Le comunicazioni avvengono attraverso una rete di sottili cavi elettrici, oppure tramite valigette (gli ormoni e molti altri tipi di molecole), che vengono liberate nei corsi d’acqua. Ogni valigetta possiede una serie di codici riservati solo al destinatario, che così è in grado di riconoscerla e prelevarla appena la “incrocia”.

Le valigette possono contenere segnali d’allarme lanciati dalle pattuglie che stanno perlustrando i vari distretti dell’organismo e hanno bisogno di rinforzi. Fra i primi ad accorrere sono, di norma, gli agenti del reparto Mangia-Nemici (i monociti). Grazie alle istruzioni contenute nelle valigette, identificano all’istante il luogo da cui è partito l’allarme ed entrano aprendo una breccia nelle pareti.

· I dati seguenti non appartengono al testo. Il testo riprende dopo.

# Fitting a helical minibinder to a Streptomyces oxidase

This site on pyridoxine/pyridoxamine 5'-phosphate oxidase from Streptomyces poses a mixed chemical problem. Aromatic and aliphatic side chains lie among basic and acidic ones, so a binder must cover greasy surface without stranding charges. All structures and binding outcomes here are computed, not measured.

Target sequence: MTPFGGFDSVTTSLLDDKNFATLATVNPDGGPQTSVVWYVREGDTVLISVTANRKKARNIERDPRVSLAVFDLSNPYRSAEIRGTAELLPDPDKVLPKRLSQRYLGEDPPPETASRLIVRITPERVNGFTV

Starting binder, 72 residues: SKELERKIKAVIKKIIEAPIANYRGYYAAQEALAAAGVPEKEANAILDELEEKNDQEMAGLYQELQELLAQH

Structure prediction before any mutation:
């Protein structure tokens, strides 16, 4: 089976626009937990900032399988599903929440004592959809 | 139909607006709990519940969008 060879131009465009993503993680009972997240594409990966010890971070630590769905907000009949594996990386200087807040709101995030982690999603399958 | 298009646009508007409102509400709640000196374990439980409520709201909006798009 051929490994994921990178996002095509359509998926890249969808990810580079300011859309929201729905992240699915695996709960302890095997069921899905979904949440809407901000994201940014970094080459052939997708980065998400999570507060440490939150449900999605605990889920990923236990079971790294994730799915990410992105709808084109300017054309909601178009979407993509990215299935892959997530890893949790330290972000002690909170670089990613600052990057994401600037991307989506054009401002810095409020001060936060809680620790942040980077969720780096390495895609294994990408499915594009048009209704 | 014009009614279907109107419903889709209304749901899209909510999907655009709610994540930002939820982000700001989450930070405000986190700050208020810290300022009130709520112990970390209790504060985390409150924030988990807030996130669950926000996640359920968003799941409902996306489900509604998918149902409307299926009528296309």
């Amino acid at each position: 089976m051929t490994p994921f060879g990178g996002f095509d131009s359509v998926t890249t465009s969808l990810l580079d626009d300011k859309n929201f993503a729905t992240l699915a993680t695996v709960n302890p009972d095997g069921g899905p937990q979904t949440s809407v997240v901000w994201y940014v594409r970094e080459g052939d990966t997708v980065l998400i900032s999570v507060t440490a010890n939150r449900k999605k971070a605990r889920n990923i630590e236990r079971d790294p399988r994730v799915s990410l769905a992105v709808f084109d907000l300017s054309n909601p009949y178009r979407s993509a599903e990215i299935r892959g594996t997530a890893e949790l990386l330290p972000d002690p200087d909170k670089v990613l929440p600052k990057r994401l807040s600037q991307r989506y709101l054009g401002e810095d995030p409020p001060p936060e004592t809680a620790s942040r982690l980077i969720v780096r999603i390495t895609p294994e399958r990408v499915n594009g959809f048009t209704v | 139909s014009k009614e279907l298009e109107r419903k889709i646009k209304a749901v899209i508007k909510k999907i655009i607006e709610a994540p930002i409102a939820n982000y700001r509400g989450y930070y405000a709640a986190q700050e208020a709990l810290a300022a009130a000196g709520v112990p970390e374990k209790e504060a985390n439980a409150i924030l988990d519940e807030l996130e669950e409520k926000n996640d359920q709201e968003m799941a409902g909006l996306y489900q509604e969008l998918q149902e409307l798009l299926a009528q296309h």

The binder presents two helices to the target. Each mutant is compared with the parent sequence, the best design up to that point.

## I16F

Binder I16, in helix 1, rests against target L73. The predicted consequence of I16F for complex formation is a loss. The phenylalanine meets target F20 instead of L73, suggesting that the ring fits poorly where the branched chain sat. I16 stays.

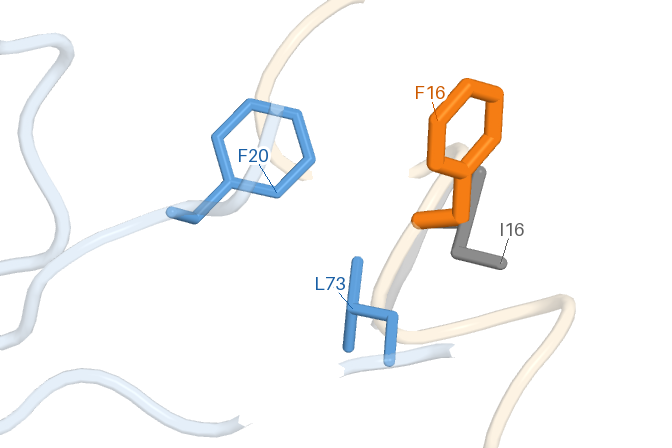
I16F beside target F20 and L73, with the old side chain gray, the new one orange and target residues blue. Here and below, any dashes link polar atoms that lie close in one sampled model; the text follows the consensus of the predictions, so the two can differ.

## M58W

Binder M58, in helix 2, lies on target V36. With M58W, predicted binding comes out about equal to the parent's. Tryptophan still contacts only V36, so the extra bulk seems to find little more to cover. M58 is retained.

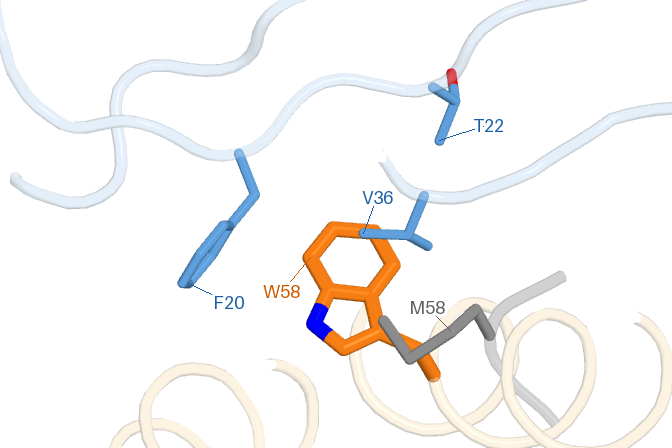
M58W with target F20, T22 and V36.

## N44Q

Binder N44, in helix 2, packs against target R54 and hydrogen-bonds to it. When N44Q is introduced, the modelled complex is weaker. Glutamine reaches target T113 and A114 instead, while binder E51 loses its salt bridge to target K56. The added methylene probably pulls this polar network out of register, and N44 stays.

Quando si trovano davanti ai nemici, i monociti si trasformano, accentuando la loro aggressività e la loro potenza. Diventano, così, agenti Grande-Bocca (i macrofagi). Come in un film di fantascienza, dal loro corpo spuntano prolungamenti che permettono di avvolgere gli avversari e catturarli rapidamente, dopo avere controllato i passaporti.

I nemici vengono inghiottiti, letteralmente, e chiusi in una capsula, all’interno del corpo degli agenti: una sorta di “camera della morte”. A questo punto scatta la loro uccisione, tramite liquidi corrosivi e digestivi, che li sciolgono.